Чего?! Это он чего такое сказал? Бред? Родильная горячка? А, факеншит, это ж князь! Тогда… менингит?!
Вроде — нет, температура, вроде… жаром от него не несёт. Но я уже опять вспотел.
— Андрейша… ты бы как-нибудь… попроще. А то я, малость… не все слова твои…
— Гркхр… кутак баш, эн бэтэген нахуй белэт!
Чего он такое… выразил? Прежде я хоть слова понимал… а тут… местами — знакомое… но я как-то… это какой же язык? — Не греческий. Трифа никогда таких слов не говорила.
— Ты уж прости, братец. Непонятливость мою. Но можно… по-русски?

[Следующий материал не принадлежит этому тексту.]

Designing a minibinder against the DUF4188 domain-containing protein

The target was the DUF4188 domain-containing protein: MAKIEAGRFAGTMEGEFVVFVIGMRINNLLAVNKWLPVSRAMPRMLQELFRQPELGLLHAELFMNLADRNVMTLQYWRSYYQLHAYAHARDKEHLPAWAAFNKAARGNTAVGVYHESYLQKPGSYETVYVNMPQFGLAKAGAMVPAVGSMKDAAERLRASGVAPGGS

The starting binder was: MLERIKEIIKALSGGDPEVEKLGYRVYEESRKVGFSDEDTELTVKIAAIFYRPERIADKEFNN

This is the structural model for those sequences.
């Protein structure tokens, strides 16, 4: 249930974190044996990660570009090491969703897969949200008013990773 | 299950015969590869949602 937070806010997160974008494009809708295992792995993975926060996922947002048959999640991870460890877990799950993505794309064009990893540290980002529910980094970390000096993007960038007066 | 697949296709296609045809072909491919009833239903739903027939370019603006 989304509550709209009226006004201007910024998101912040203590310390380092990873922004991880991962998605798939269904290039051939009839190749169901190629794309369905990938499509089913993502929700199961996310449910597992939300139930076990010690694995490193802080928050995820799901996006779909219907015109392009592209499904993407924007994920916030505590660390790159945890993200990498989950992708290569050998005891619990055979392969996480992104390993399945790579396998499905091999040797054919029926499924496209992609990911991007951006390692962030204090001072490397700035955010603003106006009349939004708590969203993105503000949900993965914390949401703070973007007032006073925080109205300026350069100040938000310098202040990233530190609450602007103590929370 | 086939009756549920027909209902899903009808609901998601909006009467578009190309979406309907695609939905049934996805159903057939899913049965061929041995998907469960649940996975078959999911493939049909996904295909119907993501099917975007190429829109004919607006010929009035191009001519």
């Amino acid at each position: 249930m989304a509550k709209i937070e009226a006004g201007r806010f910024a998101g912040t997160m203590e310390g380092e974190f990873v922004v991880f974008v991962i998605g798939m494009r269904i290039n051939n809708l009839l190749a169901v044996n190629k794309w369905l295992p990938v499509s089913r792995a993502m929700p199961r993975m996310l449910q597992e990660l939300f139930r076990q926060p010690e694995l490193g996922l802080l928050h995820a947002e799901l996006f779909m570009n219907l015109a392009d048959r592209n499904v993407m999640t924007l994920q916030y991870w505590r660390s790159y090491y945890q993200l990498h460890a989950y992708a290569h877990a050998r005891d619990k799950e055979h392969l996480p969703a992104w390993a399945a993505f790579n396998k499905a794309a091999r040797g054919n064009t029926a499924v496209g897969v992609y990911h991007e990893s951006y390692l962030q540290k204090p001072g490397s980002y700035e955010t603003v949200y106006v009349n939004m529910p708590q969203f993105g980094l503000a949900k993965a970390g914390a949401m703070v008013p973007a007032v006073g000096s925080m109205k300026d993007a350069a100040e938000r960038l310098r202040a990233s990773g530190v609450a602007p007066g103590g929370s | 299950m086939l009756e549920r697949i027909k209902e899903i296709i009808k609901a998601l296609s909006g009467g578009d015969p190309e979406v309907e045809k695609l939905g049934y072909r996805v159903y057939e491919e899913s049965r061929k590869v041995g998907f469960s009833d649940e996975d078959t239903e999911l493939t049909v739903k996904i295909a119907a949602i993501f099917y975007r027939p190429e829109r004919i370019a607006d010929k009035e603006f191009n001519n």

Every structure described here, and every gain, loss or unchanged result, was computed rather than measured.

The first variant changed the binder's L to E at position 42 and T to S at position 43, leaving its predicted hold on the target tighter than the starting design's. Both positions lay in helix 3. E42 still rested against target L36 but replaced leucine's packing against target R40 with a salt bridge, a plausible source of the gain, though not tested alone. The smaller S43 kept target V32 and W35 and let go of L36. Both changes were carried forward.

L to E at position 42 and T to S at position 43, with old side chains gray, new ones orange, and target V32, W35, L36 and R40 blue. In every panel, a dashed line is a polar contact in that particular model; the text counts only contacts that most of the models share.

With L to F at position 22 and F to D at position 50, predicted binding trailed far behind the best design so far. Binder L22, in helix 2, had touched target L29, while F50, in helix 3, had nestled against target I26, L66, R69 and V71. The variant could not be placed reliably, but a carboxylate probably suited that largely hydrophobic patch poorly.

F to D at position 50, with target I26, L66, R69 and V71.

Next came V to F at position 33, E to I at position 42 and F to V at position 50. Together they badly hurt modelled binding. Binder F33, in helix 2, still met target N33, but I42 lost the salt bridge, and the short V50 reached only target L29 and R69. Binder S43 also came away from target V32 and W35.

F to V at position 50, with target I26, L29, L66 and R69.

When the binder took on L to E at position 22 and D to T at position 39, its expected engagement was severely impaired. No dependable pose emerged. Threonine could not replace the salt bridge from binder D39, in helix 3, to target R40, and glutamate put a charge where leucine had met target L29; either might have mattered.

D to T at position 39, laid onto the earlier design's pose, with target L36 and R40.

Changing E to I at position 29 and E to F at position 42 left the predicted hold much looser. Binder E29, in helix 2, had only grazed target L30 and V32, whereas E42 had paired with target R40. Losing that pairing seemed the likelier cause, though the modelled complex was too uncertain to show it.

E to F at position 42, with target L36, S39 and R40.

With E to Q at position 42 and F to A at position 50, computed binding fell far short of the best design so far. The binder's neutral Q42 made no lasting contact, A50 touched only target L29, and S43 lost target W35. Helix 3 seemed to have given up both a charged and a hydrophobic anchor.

— Тьфу! Бестолочь! Сопля лысая! То — Иван-богатырь, то «Ванька — не ходи без няньки»! Великий князь Киевский Ростислав Мстиславович, со боярами, со дружиною, со пресвитерами и игуменами, со множеством людей вятших и лутших пошёл с Киева. К сыновьям своим, Роману Ростиславовичу, что в Смоленске князем сидит, да к Святославу Ростиславовичу, что в Новагородских князьях обретается.
Как его корёжит от этого официоза! Кривит губы, слова — будто выплёвывает.
Попытаемся понять… смысл сказанного.
«Дятел» — понятно. Андрей так часто зовёт Ростислава. В узком кругу, конечно. За занудство его, за способность длинными уговорами, повторами, «долбёжкой», добиваться желаемого.
Так, по-семейному, самого Андрея зовут «Китаем» и «Бешеным», а Ростислава — Ростиком. За младшесть, за не-яркость подле его, покойного ныне, старшего брата Изяслава, Изи Блескучего.
Коли — «дятел», то Киев — «насест». Логично. Хотя, конечно, дятлы на насестах не сиживают.
Итить-ять! Чтобы просто понимать слова — нужно в этом княжеском кубле родиться-вариться! А уж оттенки-подробности…!
— Ну и? Вылетел дятел и чего? Птица — оседлая. Полетает, да в дупло своё и ныркнет. Или ты чего-то знаешь? Доносы какие-то есть?
Андрей продолжал рассматривать меня… четырёхствольно. Но как-то внутренне успокоился. Ещё не принял решение, но уже выбрал дорогу к нему.
— Есть и доносы. А есть — нет доносов.
— Не понял.
— Дело княжеское такое… Сидеть — высоко, глядеть — далеко.
«Высоко сижу, далеко гляжу». Девочка Маша. В корзне княжеском, с мечом полуторным. С ярко выраженными кавалерийскими навыками. В лубяном коробе на медвежьем загривке катается. Хотя, конечно, если считать «Святую Русь» тем медведем, то и Боголюбский за девочку с пирожками сойдёт.